Roberson and Nicki Minaj get their ethos on with Republic chief Monte Lipman,
promo head Gary Spangler and prexy Chopper Charlie Walk.

And then came Nicki.
That was a natural progression; she was already on Young Money, so we had a natural synergy and decided to work together and it’s just been incredible —from Pepsi to Glu Mobile to clothing to Myx Moscato. She became a cultural brand quickly because her business savvy is remarkable. There hasn’t been another like her. Her cultural impact has now grown to where she’s on the cover of TIME! I’m thankful for my work history to have had the domino effect that led to me meeting her.
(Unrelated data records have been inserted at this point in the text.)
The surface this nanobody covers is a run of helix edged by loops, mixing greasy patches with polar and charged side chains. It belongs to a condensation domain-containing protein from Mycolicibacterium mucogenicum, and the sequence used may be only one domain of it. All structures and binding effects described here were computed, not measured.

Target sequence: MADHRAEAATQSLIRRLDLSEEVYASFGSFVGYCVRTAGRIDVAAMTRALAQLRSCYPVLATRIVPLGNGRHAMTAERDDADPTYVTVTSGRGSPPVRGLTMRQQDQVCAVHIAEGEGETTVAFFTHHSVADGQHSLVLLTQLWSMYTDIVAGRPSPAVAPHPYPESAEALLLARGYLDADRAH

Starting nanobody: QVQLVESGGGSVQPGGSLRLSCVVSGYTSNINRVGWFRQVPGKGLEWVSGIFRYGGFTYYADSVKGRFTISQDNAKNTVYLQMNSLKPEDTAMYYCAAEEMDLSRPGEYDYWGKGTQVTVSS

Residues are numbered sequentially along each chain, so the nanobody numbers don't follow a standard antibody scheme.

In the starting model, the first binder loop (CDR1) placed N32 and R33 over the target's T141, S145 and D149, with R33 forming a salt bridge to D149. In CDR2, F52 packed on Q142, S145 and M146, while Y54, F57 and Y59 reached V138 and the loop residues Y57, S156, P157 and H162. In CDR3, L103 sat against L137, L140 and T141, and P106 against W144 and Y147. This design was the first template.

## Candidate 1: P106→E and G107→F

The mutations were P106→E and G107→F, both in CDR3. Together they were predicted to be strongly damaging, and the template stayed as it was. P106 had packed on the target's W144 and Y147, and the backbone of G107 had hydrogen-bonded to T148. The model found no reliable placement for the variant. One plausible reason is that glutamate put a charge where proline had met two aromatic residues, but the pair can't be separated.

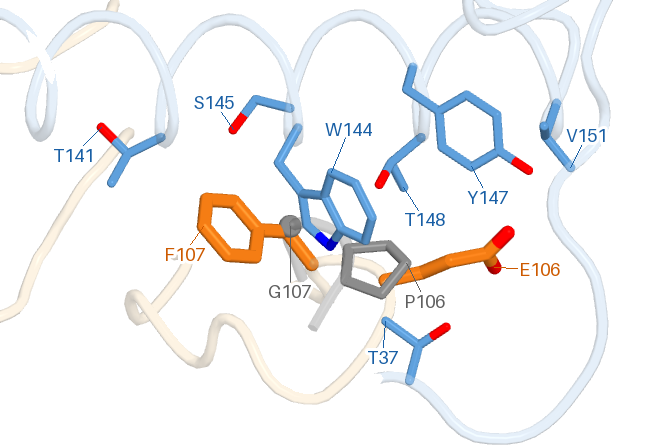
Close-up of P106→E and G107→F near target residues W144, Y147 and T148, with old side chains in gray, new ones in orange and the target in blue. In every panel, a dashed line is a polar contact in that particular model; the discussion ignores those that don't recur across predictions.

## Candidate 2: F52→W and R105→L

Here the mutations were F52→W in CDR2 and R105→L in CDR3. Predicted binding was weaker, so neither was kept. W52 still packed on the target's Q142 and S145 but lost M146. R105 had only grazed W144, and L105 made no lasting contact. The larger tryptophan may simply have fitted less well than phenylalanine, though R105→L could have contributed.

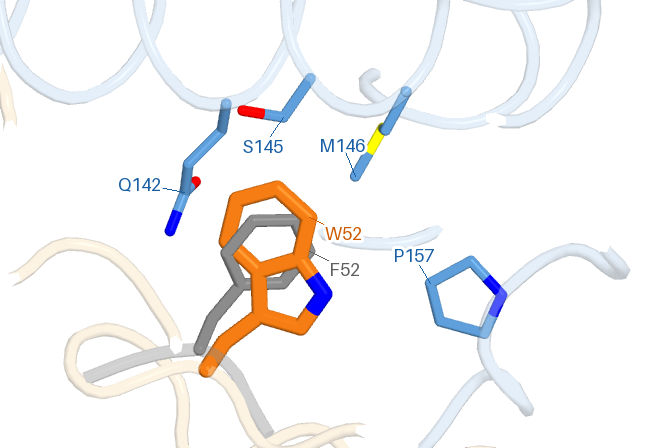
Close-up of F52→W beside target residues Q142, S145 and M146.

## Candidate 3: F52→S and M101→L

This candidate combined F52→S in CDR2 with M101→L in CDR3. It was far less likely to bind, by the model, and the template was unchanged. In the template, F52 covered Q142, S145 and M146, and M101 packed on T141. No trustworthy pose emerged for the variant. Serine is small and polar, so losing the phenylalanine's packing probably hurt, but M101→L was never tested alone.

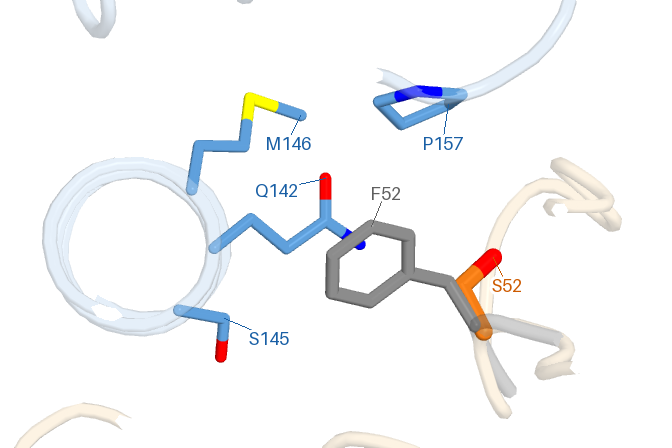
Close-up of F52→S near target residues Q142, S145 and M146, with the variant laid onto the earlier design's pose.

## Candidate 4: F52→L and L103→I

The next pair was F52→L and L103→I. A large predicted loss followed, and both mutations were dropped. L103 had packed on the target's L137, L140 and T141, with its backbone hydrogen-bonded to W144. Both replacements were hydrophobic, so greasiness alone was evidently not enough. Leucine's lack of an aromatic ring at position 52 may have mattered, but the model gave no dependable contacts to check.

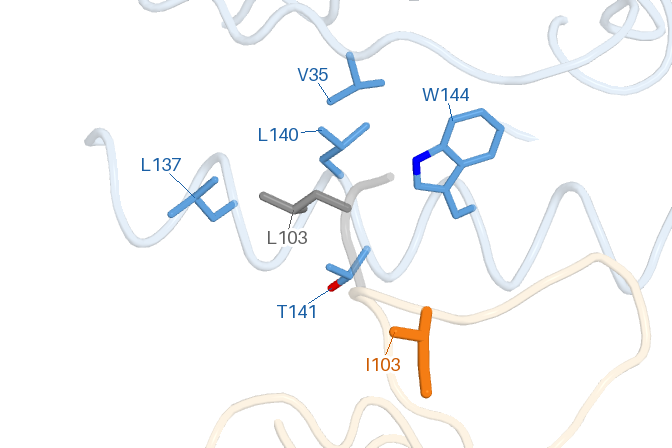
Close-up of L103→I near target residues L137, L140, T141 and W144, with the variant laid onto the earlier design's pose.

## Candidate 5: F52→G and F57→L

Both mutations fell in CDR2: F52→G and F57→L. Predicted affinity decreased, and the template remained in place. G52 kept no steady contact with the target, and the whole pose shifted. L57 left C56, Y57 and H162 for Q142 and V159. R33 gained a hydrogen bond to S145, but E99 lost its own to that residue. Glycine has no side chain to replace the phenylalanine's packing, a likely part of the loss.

How did you pivot to full-on management?
Since 1998 when I started the management and production companies, every cycle has been me doing both label and management. Back then, “360” didn’t exist. It’s normal now. After the Drake album dropped, I accepted the position of Chairman of Geffen with Jimmy. He really dove in on Beats, and I was only there for a year, because if he wasn’t going to be there I didn’t want to be. So I decided, I’m focusing on the management company.

What led you to Maverick?
In the spirt of the partnership with Tezz and to keep growing, I started Blueprint Group, because I’m so passionate about the concept of team, that it takes a village. The vision was a group of managers and building a management firm. The Maverick situation came from a similar way of thinking. Guy Oseary and I were talking and building all the time, so it was natural. In the midst of sharing things, Guy said, what if we brought all these managers together from different genres? I said, let’s get in a room and have a meeting of the minds. It was incredible and we were all on the same page to have this group that represented all genres—Madonna, U2, Paul McCartney, Lil Wayne, Nicki Minaj and the new era of G-Eazy and Belly and what have you. It was a natural domino effect when you have like-minded individuals, and when you have Michael Rapino supporting the vision, there are absolutely no ceilings.

Roberson explains to HITS' Simon Glickman that there's a big difference between spitting a verse and doing a spit-take.→

Is it more like a supergroup of management companies, or one big thing with a common flow?
Definitely the latter. It’s the true philosophy of strength in numbers; true communication and conversation. If I need something from Guy or Adam Leber or Ron Laffitte or Scott Rodger or Larry Rudolph, it’s there, and vice versa. We’re all moving forward on opportunities as a collective unit.

What’s on deck?
Marc E. Bassy, a new artist on Republic out of the Bay Area. He opened for G-Eazy on some shows and he has a new single, “You and Me” featuring G-Eazy, coming out soon. He’s teed up and next up to bat.


Which team members would you like to call out?
My partners Tezz Bryant and Shawn Gee—Shawn oversees the touring division; our GM, Al Branch, who runs radio and marketing; Jean Nelson, President of the Blueprint Group label division; Matt Ferrigno, who’s head of branding and endorsement, Brian Sher, who’s head of the film and TV division; Abe Burns; and Bryan Calhoun, who holds down my digital endeavors.

Finally, what do you think is most important for growing and maintaining an artist brand once the artist is established?
The music is the key to it all. And the ability to reinvent yourself every time and be connected to youth culture every time, with every project, is what I’d deem the secret sauce of it all. Because it’s the foundation to the building.